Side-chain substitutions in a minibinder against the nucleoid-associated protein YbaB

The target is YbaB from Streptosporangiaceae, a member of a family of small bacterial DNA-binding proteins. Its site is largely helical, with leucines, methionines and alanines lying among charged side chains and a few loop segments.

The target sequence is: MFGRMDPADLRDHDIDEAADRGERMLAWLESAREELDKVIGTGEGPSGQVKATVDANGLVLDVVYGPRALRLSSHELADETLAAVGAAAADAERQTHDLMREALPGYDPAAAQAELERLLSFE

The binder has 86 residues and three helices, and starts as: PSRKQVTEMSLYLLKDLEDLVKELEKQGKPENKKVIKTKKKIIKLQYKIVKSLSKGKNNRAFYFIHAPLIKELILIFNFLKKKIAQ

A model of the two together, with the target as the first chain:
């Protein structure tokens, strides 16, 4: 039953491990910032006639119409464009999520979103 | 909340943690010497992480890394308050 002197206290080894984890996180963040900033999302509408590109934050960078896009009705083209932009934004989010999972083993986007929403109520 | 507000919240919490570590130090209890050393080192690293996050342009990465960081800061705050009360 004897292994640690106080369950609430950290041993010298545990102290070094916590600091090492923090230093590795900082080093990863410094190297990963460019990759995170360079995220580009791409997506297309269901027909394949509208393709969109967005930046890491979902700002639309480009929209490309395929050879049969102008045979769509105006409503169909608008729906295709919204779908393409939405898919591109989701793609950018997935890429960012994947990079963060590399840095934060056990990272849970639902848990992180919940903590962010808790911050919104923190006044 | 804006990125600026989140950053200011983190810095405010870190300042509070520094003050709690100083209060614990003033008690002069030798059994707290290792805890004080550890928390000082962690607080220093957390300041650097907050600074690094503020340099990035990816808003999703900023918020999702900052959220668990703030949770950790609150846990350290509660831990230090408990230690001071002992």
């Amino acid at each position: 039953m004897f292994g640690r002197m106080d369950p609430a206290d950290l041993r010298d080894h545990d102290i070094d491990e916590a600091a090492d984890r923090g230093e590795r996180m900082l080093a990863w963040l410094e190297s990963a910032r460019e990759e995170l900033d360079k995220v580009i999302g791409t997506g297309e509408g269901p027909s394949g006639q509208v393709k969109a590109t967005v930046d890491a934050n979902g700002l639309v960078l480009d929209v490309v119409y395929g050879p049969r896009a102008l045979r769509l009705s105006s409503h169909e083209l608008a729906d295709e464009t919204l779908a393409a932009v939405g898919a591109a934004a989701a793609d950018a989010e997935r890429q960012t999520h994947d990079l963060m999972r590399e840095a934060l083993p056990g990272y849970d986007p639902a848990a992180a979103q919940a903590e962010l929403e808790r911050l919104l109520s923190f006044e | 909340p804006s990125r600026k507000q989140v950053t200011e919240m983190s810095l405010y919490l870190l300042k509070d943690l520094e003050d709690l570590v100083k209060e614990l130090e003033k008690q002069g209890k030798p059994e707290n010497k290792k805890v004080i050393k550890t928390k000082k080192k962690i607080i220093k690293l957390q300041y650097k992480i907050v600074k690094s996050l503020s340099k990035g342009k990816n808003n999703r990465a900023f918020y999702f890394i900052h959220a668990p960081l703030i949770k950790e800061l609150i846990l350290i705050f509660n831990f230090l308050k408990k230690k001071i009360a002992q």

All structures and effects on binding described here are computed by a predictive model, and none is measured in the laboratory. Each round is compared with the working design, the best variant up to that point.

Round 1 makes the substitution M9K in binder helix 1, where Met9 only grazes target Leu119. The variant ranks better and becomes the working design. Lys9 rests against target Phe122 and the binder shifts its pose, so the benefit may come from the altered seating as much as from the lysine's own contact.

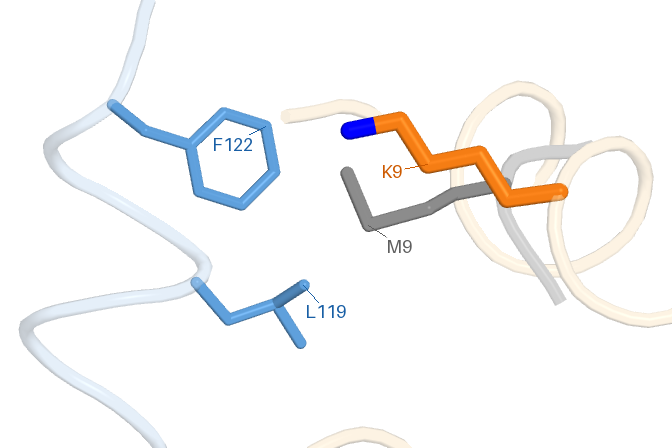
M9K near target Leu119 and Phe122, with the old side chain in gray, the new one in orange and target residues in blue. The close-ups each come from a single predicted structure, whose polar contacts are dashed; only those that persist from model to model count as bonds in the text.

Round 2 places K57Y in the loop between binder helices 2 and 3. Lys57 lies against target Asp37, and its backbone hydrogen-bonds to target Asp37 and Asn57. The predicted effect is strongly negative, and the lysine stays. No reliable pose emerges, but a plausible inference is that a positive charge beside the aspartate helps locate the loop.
○ ○ ○ ○
▶ **Work item**: Every record is to be restated word for word, with the pictures left out.

▶ **Reply**:
Side-chain substitutions in a minibinder against the nucleoid-associated protein YbaB

The target is YbaB from Streptosporangiaceae, a member of a family of small bacterial DNA-binding proteins. Its site is largely helical, with leucines, methionines and alanines lying among charged side chains and a few loop segments.

The target sequence is: MFGRMDPADLRDHDIDEAADRGERMLAWLESAREELDKVIGTGEGPSGQVKATVDANGLVLDVVYGPRALRLSSHELADETLAAVGAAAADAERQTHDLMREALPGYDPAAAQAELERLLSFE

The binder has 86 residues and three helices, and starts as: PSRKQVTEMSLYLLKDLEDLVKELEKQGKPENKKVIKTKKKIIKLQYKIVKSLSKGKNNRAFYFIHAPLIKELILIFNFLKKKIAQ

A model of the two together, with the target as the first chain:
């Protein structure tokens, strides 16, 4: 039953491990910032006639119409464009999520979103 | 909340943690010497992480890394308050 002197206290080894984890996180963040900033999302509408590109934050960078896009009705083209932009934004989010999972083993986007929403109520 | 507000919240919490570590130090209890050393080192690293996050342009990465960081800061705050009360 004897292994640690106080369950609430950290041993010298545990102290070094916590600091090492923090230093590795900082080093990863410094190297990963460019990759995170360079995220580009791409997506297309269901027909394949509208393709969109967005930046890491979902700002639309480009929209490309395929050879049969102008045979769509105006409503169909608008729906295709919204779908393409939405898919591109989701793609950018997935890429960012994947990079963060590399840095934060056990990272849970639902848990992180919940903590962010808790911050919104923190006044 | 804006990125600026989140950053200011983190810095405010870190300042509070520094003050709690100083209060614990003033008690002069030798059994707290290792805890004080550890928390000082962690607080220093957390300041650097907050600074690094503020340099990035990816808003999703900023918020999702900052959220668990703030949770950790609150846990350290509660831990230090408990230690001071002992």
């Amino acid at each position: 039953m004897f292994g640690r002197m106080d369950p609430a206290d950290l041993r010298d080894h545990d102290i070094d491990e916590a600091a090492d984890r923090g230093e590795r996180m900082l080093a990863w963040l410094e190297s990963a910032r460019e990759e995170l900033d360079k995220v580009i999302g791409t997506g297309e509408g269901p027909s394949g006639q509208v393709k969109a590109t967005v930046d890491a934050n979902g700002l639309v960078l480009d929209v490309v119409y395929g050879p049969r896009a102008l045979r769509l009705s105006s409503h169909e083209l608008a729906d295709e464009t919204l779908a393409a932009v939405g898919a591109a934004a989701a793609d950018a989010e997935r890429q960012t999520h994947d990079l963060m999972r590399e840095a934060l083993p056990g990272y849970d986007p639902a848990a992180a979103q919940a903590e962010l929403e808790r911050l919104l109520s923190f006044e | 909340p804006s990125r600026k507000q989140v950053t200011e919240m983190s810095l405010y919490l870190l300042k509070d943690l520094e003050d709690l570590v100083k209060e614990l130090e003033k008690q002069g209890k030798p059994e707290n010497k290792k805890v004080i050393k550890t928390k000082k080192k962690i607080i220093k690293l957390q300041y650097k992480i907050v600074k690094s996050l503020s340099k990035g342009k990816n808003n999703r990465a900023f918020y999702f890394i900052h959220a668990p960081l703030i949770k950790e800061l609150i846990l350290i705050f509660n831990f230090l308050k408990k230690k001071i009360a002992q």

All structures and effects on binding described here are computed by a predictive model, and none is measured in the laboratory. Each round is compared with the working design, the best variant up to that point.

Round 1 makes the substitution M9K in binder helix 1, where Met9 only grazes target Leu119. The variant ranks better and becomes the working design. Lys9 rests against target Phe122 and the binder shifts its pose, so the benefit may come from the altered seating as much as from the lysine's own contact.

M9K near target Leu119 and Phe122, with the old side chain in gray, the new one in orange and target residues in blue. The close-ups each come from a single predicted structure, whose polar contacts are dashed; only those that persist from model to model count as bonds in the text.

Round 2 places K57Y in the loop between binder helices 2 and 3. Lys57 lies against target Asp37, and its backbone hydrogen-bonds to target Asp37 and Asn57. The predicted effect is strongly negative, and the lysine stays. No reliable pose emerges, but a plausible inference is that a positive charge beside the aspartate helps locate the loop.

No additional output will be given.